• Exercise objective
From the line below that contains "The starting nanobody" to the line that contains "The predicted pose", repeat every line exactly, both ends included, and nothing else.

• Input data
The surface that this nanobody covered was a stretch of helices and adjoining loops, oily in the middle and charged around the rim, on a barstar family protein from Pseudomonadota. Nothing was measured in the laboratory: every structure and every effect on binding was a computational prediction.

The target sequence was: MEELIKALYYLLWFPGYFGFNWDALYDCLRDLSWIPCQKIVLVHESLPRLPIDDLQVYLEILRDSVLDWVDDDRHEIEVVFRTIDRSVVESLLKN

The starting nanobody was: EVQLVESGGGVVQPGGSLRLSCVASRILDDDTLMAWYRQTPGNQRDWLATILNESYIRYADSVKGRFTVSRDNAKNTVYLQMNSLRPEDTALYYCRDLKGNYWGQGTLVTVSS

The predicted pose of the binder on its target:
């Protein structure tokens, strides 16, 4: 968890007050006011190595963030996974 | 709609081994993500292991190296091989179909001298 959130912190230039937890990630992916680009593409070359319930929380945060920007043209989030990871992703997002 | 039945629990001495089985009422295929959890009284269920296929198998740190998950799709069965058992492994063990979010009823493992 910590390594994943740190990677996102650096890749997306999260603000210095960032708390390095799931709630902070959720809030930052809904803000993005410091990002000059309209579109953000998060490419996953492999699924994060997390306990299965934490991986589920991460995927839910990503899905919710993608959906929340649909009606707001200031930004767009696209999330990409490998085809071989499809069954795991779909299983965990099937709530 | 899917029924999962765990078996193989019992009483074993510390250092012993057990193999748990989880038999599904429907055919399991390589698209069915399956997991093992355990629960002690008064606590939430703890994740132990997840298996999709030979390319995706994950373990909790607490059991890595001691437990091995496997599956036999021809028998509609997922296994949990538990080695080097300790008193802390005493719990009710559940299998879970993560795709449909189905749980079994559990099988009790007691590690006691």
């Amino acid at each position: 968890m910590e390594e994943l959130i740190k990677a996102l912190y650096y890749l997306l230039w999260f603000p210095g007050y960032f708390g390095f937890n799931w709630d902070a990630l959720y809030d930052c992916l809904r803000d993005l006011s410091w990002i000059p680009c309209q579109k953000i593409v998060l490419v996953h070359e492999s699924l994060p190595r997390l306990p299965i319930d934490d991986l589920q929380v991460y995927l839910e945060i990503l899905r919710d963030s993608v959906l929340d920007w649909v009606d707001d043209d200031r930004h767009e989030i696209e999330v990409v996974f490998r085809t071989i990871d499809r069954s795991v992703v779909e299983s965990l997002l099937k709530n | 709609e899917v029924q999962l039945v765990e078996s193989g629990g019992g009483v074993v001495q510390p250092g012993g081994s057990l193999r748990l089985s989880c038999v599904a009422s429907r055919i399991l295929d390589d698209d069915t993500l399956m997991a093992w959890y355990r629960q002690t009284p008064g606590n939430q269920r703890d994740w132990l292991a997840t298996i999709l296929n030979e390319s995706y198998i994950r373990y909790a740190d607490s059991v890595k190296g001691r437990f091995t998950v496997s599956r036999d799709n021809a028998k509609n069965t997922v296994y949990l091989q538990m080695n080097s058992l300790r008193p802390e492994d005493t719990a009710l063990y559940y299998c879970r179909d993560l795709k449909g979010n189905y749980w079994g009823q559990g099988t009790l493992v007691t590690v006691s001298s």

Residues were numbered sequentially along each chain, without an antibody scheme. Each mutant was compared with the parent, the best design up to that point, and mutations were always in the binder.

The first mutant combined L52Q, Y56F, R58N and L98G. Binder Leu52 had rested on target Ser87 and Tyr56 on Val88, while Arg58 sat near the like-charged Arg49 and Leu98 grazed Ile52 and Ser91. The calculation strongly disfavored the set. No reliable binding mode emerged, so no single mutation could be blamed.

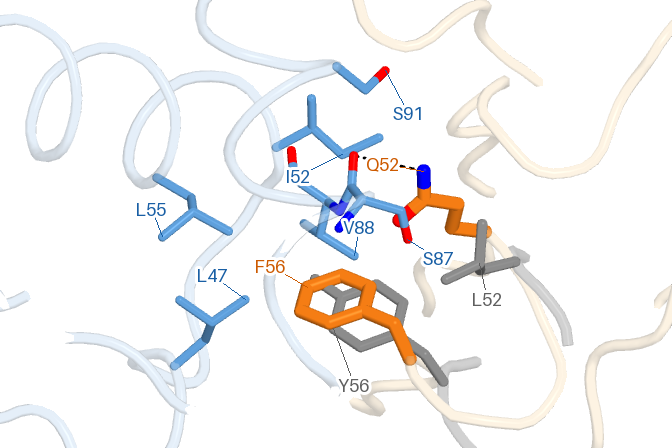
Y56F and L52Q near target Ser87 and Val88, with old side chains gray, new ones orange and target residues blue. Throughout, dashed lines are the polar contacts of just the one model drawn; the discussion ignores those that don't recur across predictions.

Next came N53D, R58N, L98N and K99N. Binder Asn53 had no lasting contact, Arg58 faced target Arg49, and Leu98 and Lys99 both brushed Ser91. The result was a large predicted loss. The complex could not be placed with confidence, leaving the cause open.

• Solution
The starting nanobody was: EVQLVESGGGVVQPGGSLRLSCVASRILDDDTLMAWYRQTPGNQRDWLATILNESYIRYADSVKGRFTVSRDNAKNTVYLQMNSLRPEDTALYYCRDLKGNYWGQGTLVTVSS

The predicted pose of the binder on its target:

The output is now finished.